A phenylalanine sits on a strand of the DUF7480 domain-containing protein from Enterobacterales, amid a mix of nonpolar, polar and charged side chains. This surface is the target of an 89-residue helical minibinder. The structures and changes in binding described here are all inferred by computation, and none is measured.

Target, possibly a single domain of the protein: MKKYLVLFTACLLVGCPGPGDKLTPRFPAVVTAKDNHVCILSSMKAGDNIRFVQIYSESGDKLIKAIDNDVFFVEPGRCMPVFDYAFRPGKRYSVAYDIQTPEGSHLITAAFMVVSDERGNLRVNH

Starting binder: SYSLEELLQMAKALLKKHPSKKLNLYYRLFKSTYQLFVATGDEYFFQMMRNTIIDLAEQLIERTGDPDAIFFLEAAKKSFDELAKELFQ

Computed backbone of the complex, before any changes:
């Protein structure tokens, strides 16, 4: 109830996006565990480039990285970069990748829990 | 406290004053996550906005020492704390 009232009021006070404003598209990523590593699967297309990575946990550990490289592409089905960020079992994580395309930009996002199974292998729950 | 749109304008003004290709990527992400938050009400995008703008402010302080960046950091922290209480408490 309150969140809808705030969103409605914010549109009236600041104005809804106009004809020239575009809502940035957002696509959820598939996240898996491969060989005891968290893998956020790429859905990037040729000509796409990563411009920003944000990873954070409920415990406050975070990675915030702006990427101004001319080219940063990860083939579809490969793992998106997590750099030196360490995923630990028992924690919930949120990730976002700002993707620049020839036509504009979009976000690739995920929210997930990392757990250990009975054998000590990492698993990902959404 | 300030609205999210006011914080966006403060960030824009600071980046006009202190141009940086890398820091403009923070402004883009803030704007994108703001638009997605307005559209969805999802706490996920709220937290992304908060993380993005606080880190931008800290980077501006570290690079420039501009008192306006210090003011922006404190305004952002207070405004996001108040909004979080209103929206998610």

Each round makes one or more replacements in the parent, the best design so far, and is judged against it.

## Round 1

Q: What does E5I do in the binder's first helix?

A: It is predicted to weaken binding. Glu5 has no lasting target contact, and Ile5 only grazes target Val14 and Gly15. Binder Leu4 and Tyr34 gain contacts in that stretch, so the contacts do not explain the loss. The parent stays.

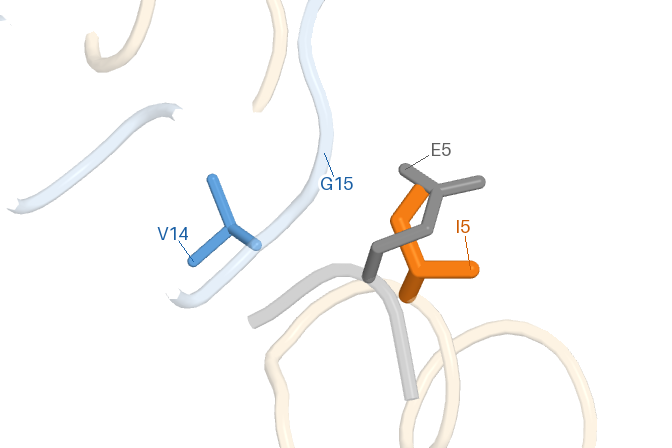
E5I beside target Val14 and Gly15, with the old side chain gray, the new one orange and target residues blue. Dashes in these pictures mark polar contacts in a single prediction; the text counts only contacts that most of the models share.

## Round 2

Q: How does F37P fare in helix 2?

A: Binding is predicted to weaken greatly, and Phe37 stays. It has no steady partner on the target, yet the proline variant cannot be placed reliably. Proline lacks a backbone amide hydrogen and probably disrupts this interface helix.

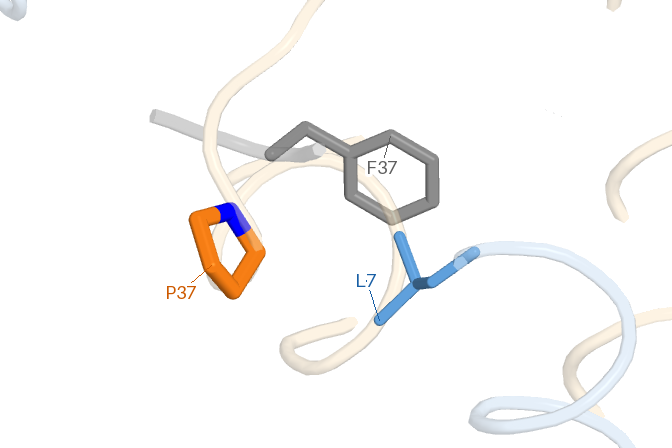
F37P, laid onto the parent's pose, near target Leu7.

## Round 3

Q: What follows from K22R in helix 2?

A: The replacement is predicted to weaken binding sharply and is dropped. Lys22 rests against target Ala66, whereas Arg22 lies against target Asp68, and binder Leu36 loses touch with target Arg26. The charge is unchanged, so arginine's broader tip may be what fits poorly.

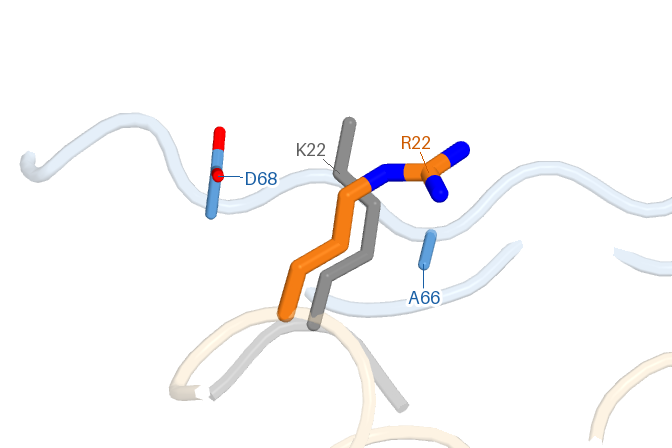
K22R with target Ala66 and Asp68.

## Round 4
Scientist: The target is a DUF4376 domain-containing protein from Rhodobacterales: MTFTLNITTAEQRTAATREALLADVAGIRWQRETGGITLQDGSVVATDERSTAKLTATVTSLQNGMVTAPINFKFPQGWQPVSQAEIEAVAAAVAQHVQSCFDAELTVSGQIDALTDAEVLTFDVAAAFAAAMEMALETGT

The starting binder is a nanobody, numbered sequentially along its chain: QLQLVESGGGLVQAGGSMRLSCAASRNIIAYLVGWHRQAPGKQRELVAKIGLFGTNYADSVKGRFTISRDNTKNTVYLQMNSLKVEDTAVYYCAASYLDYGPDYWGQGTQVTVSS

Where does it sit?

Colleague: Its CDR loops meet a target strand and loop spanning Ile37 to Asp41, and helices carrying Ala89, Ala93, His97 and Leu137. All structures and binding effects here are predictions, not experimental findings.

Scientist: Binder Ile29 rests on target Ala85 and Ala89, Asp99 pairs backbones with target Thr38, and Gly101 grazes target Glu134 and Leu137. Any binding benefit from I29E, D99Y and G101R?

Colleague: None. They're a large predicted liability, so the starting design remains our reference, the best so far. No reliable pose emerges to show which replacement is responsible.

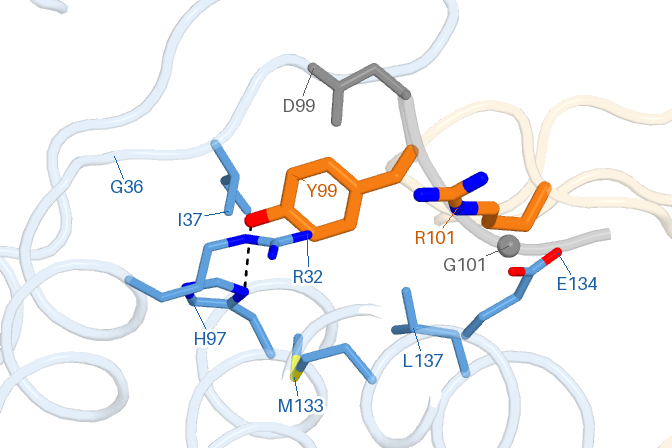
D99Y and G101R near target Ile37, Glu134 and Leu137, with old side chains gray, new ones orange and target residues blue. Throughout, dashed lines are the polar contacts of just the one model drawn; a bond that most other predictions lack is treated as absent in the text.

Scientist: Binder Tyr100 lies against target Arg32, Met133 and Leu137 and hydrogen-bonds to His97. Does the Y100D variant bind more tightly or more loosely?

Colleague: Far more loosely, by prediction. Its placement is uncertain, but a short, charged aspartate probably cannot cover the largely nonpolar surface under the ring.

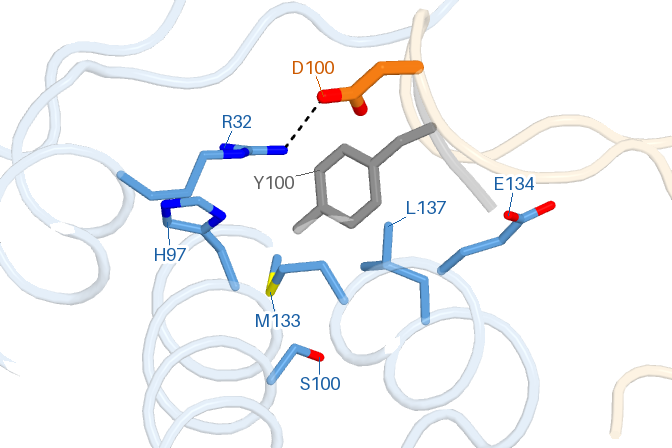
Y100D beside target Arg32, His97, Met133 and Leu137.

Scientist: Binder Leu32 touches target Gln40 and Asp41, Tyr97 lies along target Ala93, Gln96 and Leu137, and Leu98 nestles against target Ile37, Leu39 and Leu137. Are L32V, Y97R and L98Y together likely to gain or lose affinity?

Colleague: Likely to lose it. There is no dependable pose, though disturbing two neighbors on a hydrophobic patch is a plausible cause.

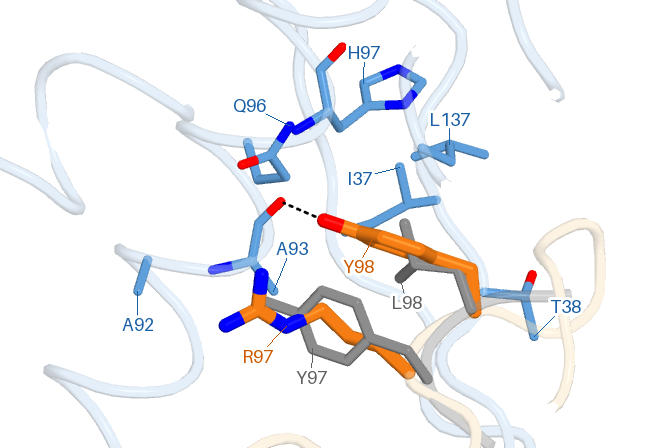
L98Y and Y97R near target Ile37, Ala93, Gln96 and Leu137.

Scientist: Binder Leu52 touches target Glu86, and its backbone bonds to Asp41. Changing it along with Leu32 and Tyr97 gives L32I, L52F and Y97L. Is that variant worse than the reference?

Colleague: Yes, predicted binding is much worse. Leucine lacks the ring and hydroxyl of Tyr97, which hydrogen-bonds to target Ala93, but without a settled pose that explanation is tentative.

-------------------------

| Exercise goal |
For this exercise, transcribe the data above line by line, exactly, with pictures omitted.

| Your response |
A phenylalanine sits on a strand of the DUF7480 domain-containing protein from Enterobacterales, amid a mix of nonpolar, polar and charged side chains. This surface is the target of an 89-residue helical minibinder. The structures and changes in binding described here are all inferred by computation, and none is measured.

Target, possibly a single domain of the protein: MKKYLVLFTACLLVGCPGPGDKLTPRFPAVVTAKDNHVCILSSMKAGDNIRFVQIYSESGDKLIKAIDNDVFFVEPGRCMPVFDYAFRPGKRYSVAYDIQTPEGSHLITAAFMVVSDERGNLRVNH

Starting binder: SYSLEELLQMAKALLKKHPSKKLNLYYRLFKSTYQLFVATGDEYFFQMMRNTIIDLAEQLIERTGDPDAIFFLEAAKKSFDELAKELFQ

Computed backbone of the complex, before any changes:
């Protein structure tokens, strides 16, 4: 109830996006565990480039990285970069990748829990 | 406290004053996550906005020492704390 009232009021006070404003598209990523590593699967297309990575946990550990490289592409089905960020079992994580395309930009996002199974292998729950 | 749109304008003004290709990527992400938050009400995008703008402010302080960046950091922290209480408490 309150969140809808705030969103409605914010549109009236600041104005809804106009004809020239575009809502940035957002696509959820598939996240898996491969060989005891968290893998956020790429859905990037040729000509796409990563411009920003944000990873954070409920415990406050975070990675915030702006990427101004001319080219940063990860083939579809490969793992998106997590750099030196360490995923630990028992924690919930949120990730976002700002993707620049020839036509504009979009976000690739995920929210997930990392757990250990009975054998000590990492698993990902959404 | 300030609205999210006011914080966006403060960030824009600071980046006009202190141009940086890398820091403009923070402004883009803030704007994108703001638009997605307005559209969805999802706490996920709220937290992304908060993380993005606080880190931008800290980077501006570290690079420039501009008192306006210090003011922006404190305004952002207070405004996001108040909004979080209103929206998610």

Each round makes one or more replacements in the parent, the best design so far, and is judged against it.

## Round 1

Q: What does E5I do in the binder's first helix?

A: It is predicted to weaken binding. Glu5 has no lasting target contact, and Ile5 only grazes target Val14 and Gly15. Binder Leu4 and Tyr34 gain contacts in that stretch, so the contacts do not explain the loss. The parent stays.

E5I beside target Val14 and Gly15, with the old side chain gray, the new one orange and target residues blue. Dashes in these pictures mark polar contacts in a single prediction; the text counts only contacts that most of the models share.

## Round 2

Q: How does F37P fare in helix 2?

A: Binding is predicted to weaken greatly, and Phe37 stays. It has no steady partner on the target, yet the proline variant cannot be placed reliably. Proline lacks a backbone amide hydrogen and probably disrupts this interface helix.

F37P, laid onto the parent's pose, near target Leu7.

## Round 3

Q: What follows from K22R in helix 2?

A: The replacement is predicted to weaken binding sharply and is dropped. Lys22 rests against target Ala66, whereas Arg22 lies against target Asp68, and binder Leu36 loses touch with target Arg26. The charge is unchanged, so arginine's broader tip may be what fits poorly.

K22R with target Ala66 and Asp68.

## Round 4
Scientist: The target is a DUF4376 domain-containing protein from Rhodobacterales: MTFTLNITTAEQRTAATREALLADVAGIRWQRETGGITLQDGSVVATDERSTAKLTATVTSLQNGMVTAPINFKFPQGWQPVSQAEIEAVAAAVAQHVQSCFDAELTVSGQIDALTDAEVLTFDVAAAFAAAMEMALETGT

The starting binder is a nanobody, numbered sequentially along its chain: QLQLVESGGGLVQAGGSMRLSCAASRNIIAYLVGWHRQAPGKQRELVAKIGLFGTNYADSVKGRFTISRDNTKNTVYLQMNSLKVEDTAVYYCAASYLDYGPDYWGQGTQVTVSS

Where does it sit?

Colleague: Its CDR loops meet a target strand and loop spanning Ile37 to Asp41, and helices carrying Ala89, Ala93, His97 and Leu137. All structures and binding effects here are predictions, not experimental findings.

Scientist: Binder Ile29 rests on target Ala85 and Ala89, Asp99 pairs backbones with target Thr38, and Gly101 grazes target Glu134 and Leu137. Any binding benefit from I29E, D99Y and G101R?

Colleague: None. They're a large predicted liability, so the starting design remains our reference, the best so far. No reliable pose emerges to show which replacement is responsible.

D99Y and G101R near target Ile37, Glu134 and Leu137, with old side chains gray, new ones orange and target residues blue. Throughout, dashed lines are the polar contacts of just the one model drawn; a bond that most other predictions lack is treated as absent in the text.

Scientist: Binder Tyr100 lies against target Arg32, Met133 and Leu137 and hydrogen-bonds to His97. Does the Y100D variant bind more tightly or more loosely?

Colleague: Far more loosely, by prediction. Its placement is uncertain, but a short, charged aspartate probably cannot cover the largely nonpolar surface under the ring.

Y100D beside target Arg32, His97, Met133 and Leu137.

Scientist: Binder Leu32 touches target Gln40 and Asp41, Tyr97 lies along target Ala93, Gln96 and Leu137, and Leu98 nestles against target Ile37, Leu39 and Leu137. Are L32V, Y97R and L98Y together likely to gain or lose affinity?

Colleague: Likely to lose it. There is no dependable pose, though disturbing two neighbors on a hydrophobic patch is a plausible cause.

L98Y and Y97R near target Ile37, Ala93, Gln96 and Leu137.

Scientist: Binder Leu52 touches target Glu86, and its backbone bonds to Asp41. Changing it along with Leu32 and Tyr97 gives L32I, L52F and Y97L. Is that variant worse than the reference?

Colleague: Yes, predicted binding is much worse. Leucine lacks the ring and hydroxyl of Tyr97, which hydrogen-bonds to target Ala93, but without a settled pose that explanation is tentative.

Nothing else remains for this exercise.